> [WHAT THE EXERCISE ASKS]
Your task is to print all of the entries exactly, though the pictures should not be included.

> [DATA]
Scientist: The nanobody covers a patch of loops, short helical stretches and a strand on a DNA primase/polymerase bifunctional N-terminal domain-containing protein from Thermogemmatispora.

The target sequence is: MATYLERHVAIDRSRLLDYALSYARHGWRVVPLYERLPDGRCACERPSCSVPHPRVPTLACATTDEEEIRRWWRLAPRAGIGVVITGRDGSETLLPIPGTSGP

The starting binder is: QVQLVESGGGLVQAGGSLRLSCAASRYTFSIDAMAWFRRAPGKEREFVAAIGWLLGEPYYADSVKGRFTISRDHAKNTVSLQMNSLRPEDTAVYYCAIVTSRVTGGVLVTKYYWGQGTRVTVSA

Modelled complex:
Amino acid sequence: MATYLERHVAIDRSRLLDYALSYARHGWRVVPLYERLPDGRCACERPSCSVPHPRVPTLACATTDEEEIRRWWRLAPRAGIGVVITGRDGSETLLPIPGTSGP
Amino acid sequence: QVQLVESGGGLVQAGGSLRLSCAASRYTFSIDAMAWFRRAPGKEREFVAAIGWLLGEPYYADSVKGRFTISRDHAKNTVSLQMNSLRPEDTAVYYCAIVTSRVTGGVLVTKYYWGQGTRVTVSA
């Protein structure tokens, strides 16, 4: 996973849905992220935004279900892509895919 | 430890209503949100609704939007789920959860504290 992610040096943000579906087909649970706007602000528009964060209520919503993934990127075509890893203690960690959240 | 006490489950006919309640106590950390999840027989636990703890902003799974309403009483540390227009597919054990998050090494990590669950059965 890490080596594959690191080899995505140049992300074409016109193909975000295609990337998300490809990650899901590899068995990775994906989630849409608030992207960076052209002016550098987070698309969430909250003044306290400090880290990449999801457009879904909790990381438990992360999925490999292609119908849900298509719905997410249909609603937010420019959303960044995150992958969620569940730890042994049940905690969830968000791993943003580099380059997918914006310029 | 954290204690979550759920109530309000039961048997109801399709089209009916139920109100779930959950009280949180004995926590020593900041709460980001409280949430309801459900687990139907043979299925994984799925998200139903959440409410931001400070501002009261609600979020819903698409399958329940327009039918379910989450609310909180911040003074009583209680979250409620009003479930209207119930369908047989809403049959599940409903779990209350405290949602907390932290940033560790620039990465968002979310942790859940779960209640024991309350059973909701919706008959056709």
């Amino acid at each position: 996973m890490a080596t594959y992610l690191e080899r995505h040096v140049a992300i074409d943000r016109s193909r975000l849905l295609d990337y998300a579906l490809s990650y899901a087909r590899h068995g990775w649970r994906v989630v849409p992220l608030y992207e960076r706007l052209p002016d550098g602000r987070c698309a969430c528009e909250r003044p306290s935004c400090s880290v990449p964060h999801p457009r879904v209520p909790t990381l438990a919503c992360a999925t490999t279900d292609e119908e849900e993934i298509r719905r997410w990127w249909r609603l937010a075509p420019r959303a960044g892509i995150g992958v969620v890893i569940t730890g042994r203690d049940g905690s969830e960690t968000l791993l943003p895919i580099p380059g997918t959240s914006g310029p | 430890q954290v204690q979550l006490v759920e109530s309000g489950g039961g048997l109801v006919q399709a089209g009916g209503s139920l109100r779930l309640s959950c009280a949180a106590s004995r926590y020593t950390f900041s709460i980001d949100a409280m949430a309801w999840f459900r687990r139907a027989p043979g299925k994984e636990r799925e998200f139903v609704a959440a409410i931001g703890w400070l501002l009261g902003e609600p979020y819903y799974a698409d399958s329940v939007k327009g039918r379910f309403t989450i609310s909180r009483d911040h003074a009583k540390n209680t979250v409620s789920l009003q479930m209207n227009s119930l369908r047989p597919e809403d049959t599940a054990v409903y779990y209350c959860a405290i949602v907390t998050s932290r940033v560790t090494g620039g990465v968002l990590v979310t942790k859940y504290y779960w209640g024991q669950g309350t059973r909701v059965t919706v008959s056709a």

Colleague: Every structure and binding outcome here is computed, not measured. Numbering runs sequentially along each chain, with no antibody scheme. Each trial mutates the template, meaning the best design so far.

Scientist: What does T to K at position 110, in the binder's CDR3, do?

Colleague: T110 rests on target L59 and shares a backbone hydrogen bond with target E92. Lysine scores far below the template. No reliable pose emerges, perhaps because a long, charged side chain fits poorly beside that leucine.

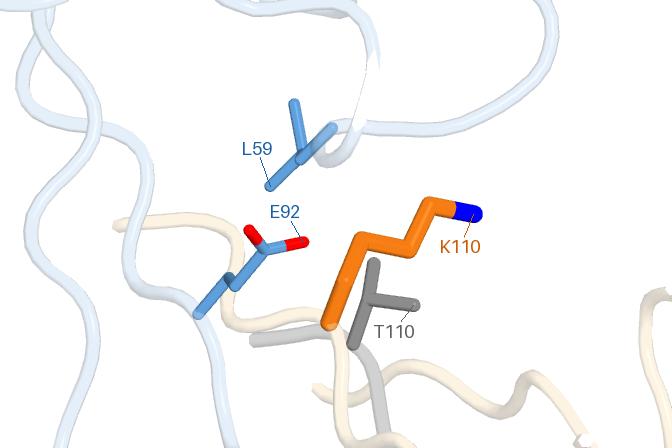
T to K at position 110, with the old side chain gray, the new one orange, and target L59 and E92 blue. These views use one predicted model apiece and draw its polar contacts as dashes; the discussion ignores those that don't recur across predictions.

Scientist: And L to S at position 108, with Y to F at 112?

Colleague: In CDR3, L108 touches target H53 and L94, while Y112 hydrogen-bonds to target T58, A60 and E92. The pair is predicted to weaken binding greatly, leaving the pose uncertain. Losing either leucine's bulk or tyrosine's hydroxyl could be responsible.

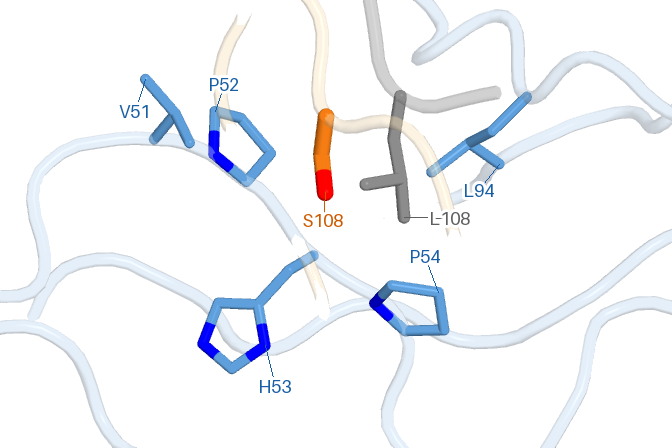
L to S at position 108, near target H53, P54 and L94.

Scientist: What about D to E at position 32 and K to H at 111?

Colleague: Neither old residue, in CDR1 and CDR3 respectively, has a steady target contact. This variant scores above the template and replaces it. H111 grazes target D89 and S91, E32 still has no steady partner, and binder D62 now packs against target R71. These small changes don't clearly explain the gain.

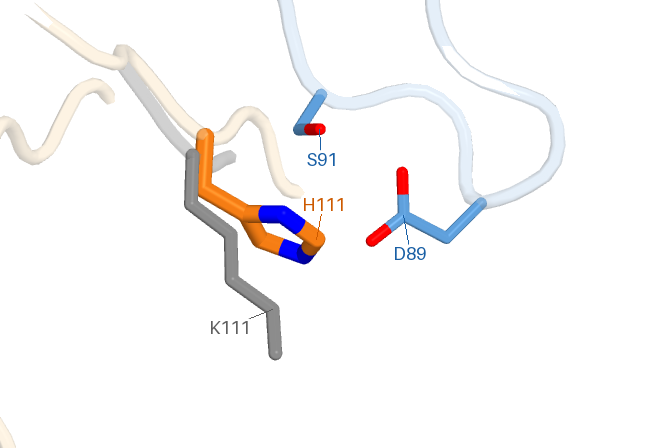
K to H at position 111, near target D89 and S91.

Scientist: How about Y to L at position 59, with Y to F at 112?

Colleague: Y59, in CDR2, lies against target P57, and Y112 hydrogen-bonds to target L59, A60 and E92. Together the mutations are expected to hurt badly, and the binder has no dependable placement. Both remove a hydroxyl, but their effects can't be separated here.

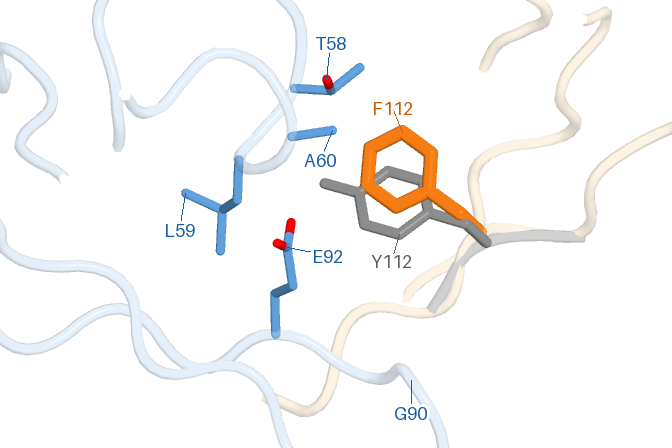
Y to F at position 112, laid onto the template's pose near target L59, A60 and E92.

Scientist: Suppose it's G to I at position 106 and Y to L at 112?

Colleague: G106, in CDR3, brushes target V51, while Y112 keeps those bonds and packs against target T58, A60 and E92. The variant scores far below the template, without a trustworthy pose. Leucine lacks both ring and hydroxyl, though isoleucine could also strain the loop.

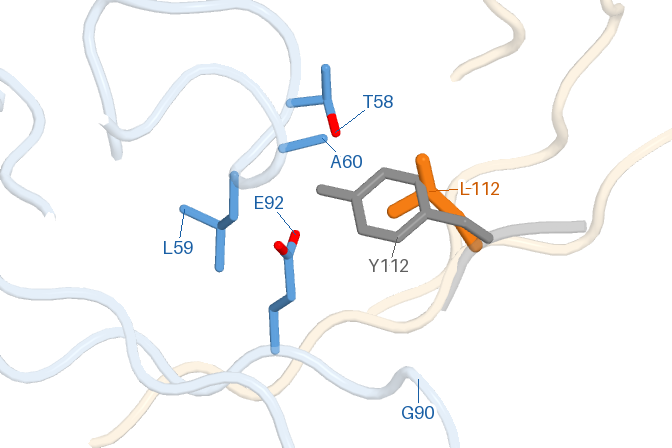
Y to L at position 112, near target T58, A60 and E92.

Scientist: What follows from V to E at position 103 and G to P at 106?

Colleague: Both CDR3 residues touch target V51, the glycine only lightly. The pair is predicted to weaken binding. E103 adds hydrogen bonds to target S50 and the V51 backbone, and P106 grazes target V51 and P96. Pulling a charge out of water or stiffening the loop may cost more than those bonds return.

> [TASK RESPONSE]
Scientist: The nanobody covers a patch of loops, short helical stretches and a strand on a DNA primase/polymerase bifunctional N-terminal domain-containing protein from Thermogemmatispora.

The target sequence is: MATYLERHVAIDRSRLLDYALSYARHGWRVVPLYERLPDGRCACERPSCSVPHPRVPTLACATTDEEEIRRWWRLAPRAGIGVVITGRDGSETLLPIPGTSGP

The starting binder is: QVQLVESGGGLVQAGGSLRLSCAASRYTFSIDAMAWFRRAPGKEREFVAAIGWLLGEPYYADSVKGRFTISRDHAKNTVSLQMNSLRPEDTAVYYCAIVTSRVTGGVLVTKYYWGQGTRVTVSA

Modelled complex:
Amino acid sequence: MATYLERHVAIDRSRLLDYALSYARHGWRVVPLYERLPDGRCACERPSCSVPHPRVPTLACATTDEEEIRRWWRLAPRAGIGVVITGRDGSETLLPIPGTSGP
Amino acid sequence: QVQLVESGGGLVQAGGSLRLSCAASRYTFSIDAMAWFRRAPGKEREFVAAIGWLLGEPYYADSVKGRFTISRDHAKNTVSLQMNSLRPEDTAVYYCAIVTSRVTGGVLVTKYYWGQGTRVTVSA
């Protein structure tokens, strides 16, 4: 996973849905992220935004279900892509895919 | 430890209503949100609704939007789920959860504290 992610040096943000579906087909649970706007602000528009964060209520919503993934990127075509890893203690960690959240 | 006490489950006919309640106590950390999840027989636990703890902003799974309403009483540390227009597919054990998050090494990590669950059965 890490080596594959690191080899995505140049992300074409016109193909975000295609990337998300490809990650899901590899068995990775994906989630849409608030992207960076052209002016550098987070698309969430909250003044306290400090880290990449999801457009879904909790990381438990992360999925490999292609119908849900298509719905997410249909609603937010420019959303960044995150992958969620569940730890042994049940905690969830968000791993943003580099380059997918914006310029 | 954290204690979550759920109530309000039961048997109801399709089209009916139920109100779930959950009280949180004995926590020593900041709460980001409280949430309801459900687990139907043979299925994984799925998200139903959440409410931001400070501002009261609600979020819903698409399958329940327009039918379910989450609310909180911040003074009583209680979250409620009003479930209207119930369908047989809403049959599940409903779990209350405290949602907390932290940033560790620039990465968002979310942790859940779960209640024991309350059973909701919706008959056709």
């Amino acid at each position: 996973m890490a080596t594959y992610l690191e080899r995505h040096v140049a992300i074409d943000r016109s193909r975000l849905l295609d990337y998300a579906l490809s990650y899901a087909r590899h068995g990775w649970r994906v989630v849409p992220l608030y992207e960076r706007l052209p002016d550098g602000r987070c698309a969430c528009e909250r003044p306290s935004c400090s880290v990449p964060h999801p457009r879904v209520p909790t990381l438990a919503c992360a999925t490999t279900d292609e119908e849900e993934i298509r719905r997410w990127w249909r609603l937010a075509p420019r959303a960044g892509i995150g992958v969620v890893i569940t730890g042994r203690d049940g905690s969830e960690t968000l791993l943003p895919i580099p380059g997918t959240s914006g310029p | 430890q954290v204690q979550l006490v759920e109530s309000g489950g039961g048997l109801v006919q399709a089209g009916g209503s139920l109100r779930l309640s959950c009280a949180a106590s004995r926590y020593t950390f900041s709460i980001d949100a409280m949430a309801w999840f459900r687990r139907a027989p043979g299925k994984e636990r799925e998200f139903v609704a959440a409410i931001g703890w400070l501002l009261g902003e609600p979020y819903y799974a698409d399958s329940v939007k327009g039918r379910f309403t989450i609310s909180r009483d911040h003074a009583k540390n209680t979250v409620s789920l009003q479930m209207n227009s119930l369908r047989p597919e809403d049959t599940a054990v409903y779990y209350c959860a405290i949602v907390t998050s932290r940033v560790t090494g620039g990465v968002l990590v979310t942790k859940y504290y779960w209640g024991q669950g309350t059973r909701v059965t919706v008959s056709a």

Colleague: Every structure and binding outcome here is computed, not measured. Numbering runs sequentially along each chain, with no antibody scheme. Each trial mutates the template, meaning the best design so far.

Scientist: What does T to K at position 110, in the binder's CDR3, do?

Colleague: T110 rests on target L59 and shares a backbone hydrogen bond with target E92. Lysine scores far below the template. No reliable pose emerges, perhaps because a long, charged side chain fits poorly beside that leucine.

T to K at position 110, with the old side chain gray, the new one orange, and target L59 and E92 blue. These views use one predicted model apiece and draw its polar contacts as dashes; the discussion ignores those that don't recur across predictions.

Scientist: And L to S at position 108, with Y to F at 112?

Colleague: In CDR3, L108 touches target H53 and L94, while Y112 hydrogen-bonds to target T58, A60 and E92. The pair is predicted to weaken binding greatly, leaving the pose uncertain. Losing either leucine's bulk or tyrosine's hydroxyl could be responsible.

L to S at position 108, near target H53, P54 and L94.

Scientist: What about D to E at position 32 and K to H at 111?

Colleague: Neither old residue, in CDR1 and CDR3 respectively, has a steady target contact. This variant scores above the template and replaces it. H111 grazes target D89 and S91, E32 still has no steady partner, and binder D62 now packs against target R71. These small changes don't clearly explain the gain.

K to H at position 111, near target D89 and S91.

Scientist: How about Y to L at position 59, with Y to F at 112?

Colleague: Y59, in CDR2, lies against target P57, and Y112 hydrogen-bonds to target L59, A60 and E92. Together the mutations are expected to hurt badly, and the binder has no dependable placement. Both remove a hydroxyl, but their effects can't be separated here.

Y to F at position 112, laid onto the template's pose near target L59, A60 and E92.

Scientist: Suppose it's G to I at position 106 and Y to L at 112?

Colleague: G106, in CDR3, brushes target V51, while Y112 keeps those bonds and packs against target T58, A60 and E92. The variant scores far below the template, without a trustworthy pose. Leucine lacks both ring and hydroxyl, though isoleucine could also strain the loop.

Y to L at position 112, near target T58, A60 and E92.

Scientist: What follows from V to E at position 103 and G to P at 106?

Colleague: Both CDR3 residues touch target V51, the glycine only lightly. The pair is predicted to weaken binding. E103 adds hydrogen bonds to target S50 and the V51 backbone, and P106 grazes target V51 and P96. Pulling a charge out of water or stiffening the loop may cost more than those bonds return.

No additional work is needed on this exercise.